DATASET EXTRACT:
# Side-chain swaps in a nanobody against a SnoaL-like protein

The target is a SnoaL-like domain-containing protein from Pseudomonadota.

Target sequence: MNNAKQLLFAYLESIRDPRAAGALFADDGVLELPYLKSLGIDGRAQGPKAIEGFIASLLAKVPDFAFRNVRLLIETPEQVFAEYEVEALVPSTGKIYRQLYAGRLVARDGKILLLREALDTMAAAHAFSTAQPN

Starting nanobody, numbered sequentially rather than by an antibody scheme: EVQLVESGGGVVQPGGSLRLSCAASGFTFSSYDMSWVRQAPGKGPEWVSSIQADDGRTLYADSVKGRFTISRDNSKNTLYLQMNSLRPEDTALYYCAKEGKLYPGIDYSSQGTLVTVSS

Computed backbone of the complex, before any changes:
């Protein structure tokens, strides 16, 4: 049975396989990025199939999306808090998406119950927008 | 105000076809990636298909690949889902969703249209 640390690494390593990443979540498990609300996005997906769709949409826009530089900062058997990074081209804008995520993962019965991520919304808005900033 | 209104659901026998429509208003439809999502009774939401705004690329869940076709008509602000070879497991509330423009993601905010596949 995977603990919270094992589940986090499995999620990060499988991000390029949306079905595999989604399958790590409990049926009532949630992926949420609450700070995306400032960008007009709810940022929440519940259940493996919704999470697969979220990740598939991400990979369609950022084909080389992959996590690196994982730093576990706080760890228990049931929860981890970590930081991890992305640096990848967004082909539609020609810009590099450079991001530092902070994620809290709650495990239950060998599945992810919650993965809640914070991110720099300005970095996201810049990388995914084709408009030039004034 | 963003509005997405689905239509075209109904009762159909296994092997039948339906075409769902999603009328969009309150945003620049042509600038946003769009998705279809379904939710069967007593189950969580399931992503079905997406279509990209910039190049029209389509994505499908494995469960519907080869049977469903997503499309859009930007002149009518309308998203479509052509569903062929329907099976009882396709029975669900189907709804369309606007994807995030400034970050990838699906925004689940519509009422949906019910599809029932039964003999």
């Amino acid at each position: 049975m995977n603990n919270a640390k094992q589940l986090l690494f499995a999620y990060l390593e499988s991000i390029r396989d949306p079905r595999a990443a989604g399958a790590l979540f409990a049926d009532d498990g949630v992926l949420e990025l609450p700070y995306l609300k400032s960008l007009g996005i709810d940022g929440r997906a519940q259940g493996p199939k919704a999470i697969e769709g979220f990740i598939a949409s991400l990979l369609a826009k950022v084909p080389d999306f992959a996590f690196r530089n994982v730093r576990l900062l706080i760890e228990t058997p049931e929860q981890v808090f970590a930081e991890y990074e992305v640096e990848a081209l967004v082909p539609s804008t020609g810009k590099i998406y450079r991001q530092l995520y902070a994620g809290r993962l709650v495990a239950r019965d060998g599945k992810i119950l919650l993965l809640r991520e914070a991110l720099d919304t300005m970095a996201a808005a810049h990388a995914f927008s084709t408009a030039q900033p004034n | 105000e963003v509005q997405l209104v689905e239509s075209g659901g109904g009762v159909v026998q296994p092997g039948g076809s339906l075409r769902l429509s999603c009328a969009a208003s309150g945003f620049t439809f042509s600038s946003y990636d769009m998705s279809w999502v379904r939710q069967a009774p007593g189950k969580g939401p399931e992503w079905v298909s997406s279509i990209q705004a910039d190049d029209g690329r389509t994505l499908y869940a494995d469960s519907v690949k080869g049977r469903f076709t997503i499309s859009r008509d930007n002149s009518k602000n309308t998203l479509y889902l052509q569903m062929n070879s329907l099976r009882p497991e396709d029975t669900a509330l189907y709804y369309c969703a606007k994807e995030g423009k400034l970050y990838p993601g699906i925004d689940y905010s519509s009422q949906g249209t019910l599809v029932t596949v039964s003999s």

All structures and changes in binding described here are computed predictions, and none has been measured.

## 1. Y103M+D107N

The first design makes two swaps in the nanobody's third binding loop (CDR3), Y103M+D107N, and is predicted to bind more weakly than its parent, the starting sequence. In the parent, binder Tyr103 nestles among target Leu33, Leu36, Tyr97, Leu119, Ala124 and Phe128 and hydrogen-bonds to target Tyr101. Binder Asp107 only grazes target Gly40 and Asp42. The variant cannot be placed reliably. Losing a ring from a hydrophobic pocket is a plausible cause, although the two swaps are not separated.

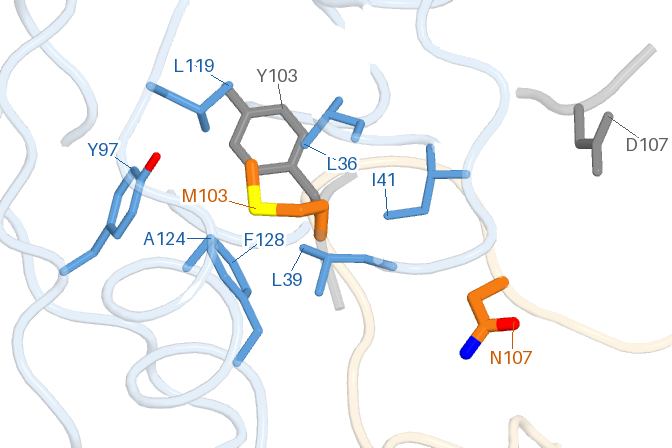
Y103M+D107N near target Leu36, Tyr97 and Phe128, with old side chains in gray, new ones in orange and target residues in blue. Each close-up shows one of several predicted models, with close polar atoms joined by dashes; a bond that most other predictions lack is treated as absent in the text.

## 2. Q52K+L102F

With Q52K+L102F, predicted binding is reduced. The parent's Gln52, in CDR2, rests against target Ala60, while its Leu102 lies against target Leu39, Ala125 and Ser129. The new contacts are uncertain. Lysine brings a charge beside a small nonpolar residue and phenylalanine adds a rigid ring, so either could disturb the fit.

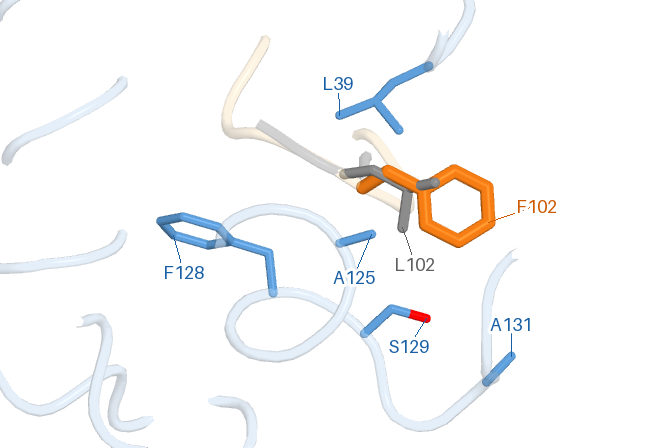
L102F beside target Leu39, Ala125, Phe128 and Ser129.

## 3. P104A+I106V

WORK REQUIRED:
Your copy should hold each line above exactly and no pictures at all.

TASK OUTPUT:
# Side-chain swaps in a nanobody against a SnoaL-like protein

The target is a SnoaL-like domain-containing protein from Pseudomonadota.

Target sequence: MNNAKQLLFAYLESIRDPRAAGALFADDGVLELPYLKSLGIDGRAQGPKAIEGFIASLLAKVPDFAFRNVRLLIETPEQVFAEYEVEALVPSTGKIYRQLYAGRLVARDGKILLLREALDTMAAAHAFSTAQPN

Starting nanobody, numbered sequentially rather than by an antibody scheme: EVQLVESGGGVVQPGGSLRLSCAASGFTFSSYDMSWVRQAPGKGPEWVSSIQADDGRTLYADSVKGRFTISRDNSKNTLYLQMNSLRPEDTALYYCAKEGKLYPGIDYSSQGTLVTVSS

Computed backbone of the complex, before any changes:
């Protein structure tokens, strides 16, 4: 049975396989990025199939999306808090998406119950927008 | 105000076809990636298909690949889902969703249209 640390690494390593990443979540498990609300996005997906769709949409826009530089900062058997990074081209804008995520993962019965991520919304808005900033 | 209104659901026998429509208003439809999502009774939401705004690329869940076709008509602000070879497991509330423009993601905010596949 995977603990919270094992589940986090499995999620990060499988991000390029949306079905595999989604399958790590409990049926009532949630992926949420609450700070995306400032960008007009709810940022929440519940259940493996919704999470697969979220990740598939991400990979369609950022084909080389992959996590690196994982730093576990706080760890228990049931929860981890970590930081991890992305640096990848967004082909539609020609810009590099450079991001530092902070994620809290709650495990239950060998599945992810919650993965809640914070991110720099300005970095996201810049990388995914084709408009030039004034 | 963003509005997405689905239509075209109904009762159909296994092997039948339906075409769902999603009328969009309150945003620049042509600038946003769009998705279809379904939710069967007593189950969580399931992503079905997406279509990209910039190049029209389509994505499908494995469960519907080869049977469903997503499309859009930007002149009518309308998203479509052509569903062929329907099976009882396709029975669900189907709804369309606007994807995030400034970050990838699906925004689940519509009422949906019910599809029932039964003999």
């Amino acid at each position: 049975m995977n603990n919270a640390k094992q589940l986090l690494f499995a999620y990060l390593e499988s991000i390029r396989d949306p079905r595999a990443a989604g399958a790590l979540f409990a049926d009532d498990g949630v992926l949420e990025l609450p700070y995306l609300k400032s960008l007009g996005i709810d940022g929440r997906a519940q259940g493996p199939k919704a999470i697969e769709g979220f990740i598939a949409s991400l990979l369609a826009k950022v084909p080389d999306f992959a996590f690196r530089n994982v730093r576990l900062l706080i760890e228990t058997p049931e929860q981890v808090f970590a930081e991890y990074e992305v640096e990848a081209l967004v082909p539609s804008t020609g810009k590099i998406y450079r991001q530092l995520y902070a994620g809290r993962l709650v495990a239950r019965d060998g599945k992810i119950l919650l993965l809640r991520e914070a991110l720099d919304t300005m970095a996201a808005a810049h990388a995914f927008s084709t408009a030039q900033p004034n | 105000e963003v509005q997405l209104v689905e239509s075209g659901g109904g009762v159909v026998q296994p092997g039948g076809s339906l075409r769902l429509s999603c009328a969009a208003s309150g945003f620049t439809f042509s600038s946003y990636d769009m998705s279809w999502v379904r939710q069967a009774p007593g189950k969580g939401p399931e992503w079905v298909s997406s279509i990209q705004a910039d190049d029209g690329r389509t994505l499908y869940a494995d469960s519907v690949k080869g049977r469903f076709t997503i499309s859009r008509d930007n002149s009518k602000n309308t998203l479509y889902l052509q569903m062929n070879s329907l099976r009882p497991e396709d029975t669900a509330l189907y709804y369309c969703a606007k994807e995030g423009k400034l970050y990838p993601g699906i925004d689940y905010s519509s009422q949906g249209t019910l599809v029932t596949v039964s003999s």

All structures and changes in binding described here are computed predictions, and none has been measured.

## 1. Y103M+D107N

The first design makes two swaps in the nanobody's third binding loop (CDR3), Y103M+D107N, and is predicted to bind more weakly than its parent, the starting sequence. In the parent, binder Tyr103 nestles among target Leu33, Leu36, Tyr97, Leu119, Ala124 and Phe128 and hydrogen-bonds to target Tyr101. Binder Asp107 only grazes target Gly40 and Asp42. The variant cannot be placed reliably. Losing a ring from a hydrophobic pocket is a plausible cause, although the two swaps are not separated.

Y103M+D107N near target Leu36, Tyr97 and Phe128, with old side chains in gray, new ones in orange and target residues in blue. Each close-up shows one of several predicted models, with close polar atoms joined by dashes; a bond that most other predictions lack is treated as absent in the text.

## 2. Q52K+L102F

With Q52K+L102F, predicted binding is reduced. The parent's Gln52, in CDR2, rests against target Ala60, while its Leu102 lies against target Leu39, Ala125 and Ser129. The new contacts are uncertain. Lysine brings a charge beside a small nonpolar residue and phenylalanine adds a rigid ring, so either could disturb the fit.

L102F beside target Leu39, Ala125, Phe128 and Ser129.

## 3. P104A+I106V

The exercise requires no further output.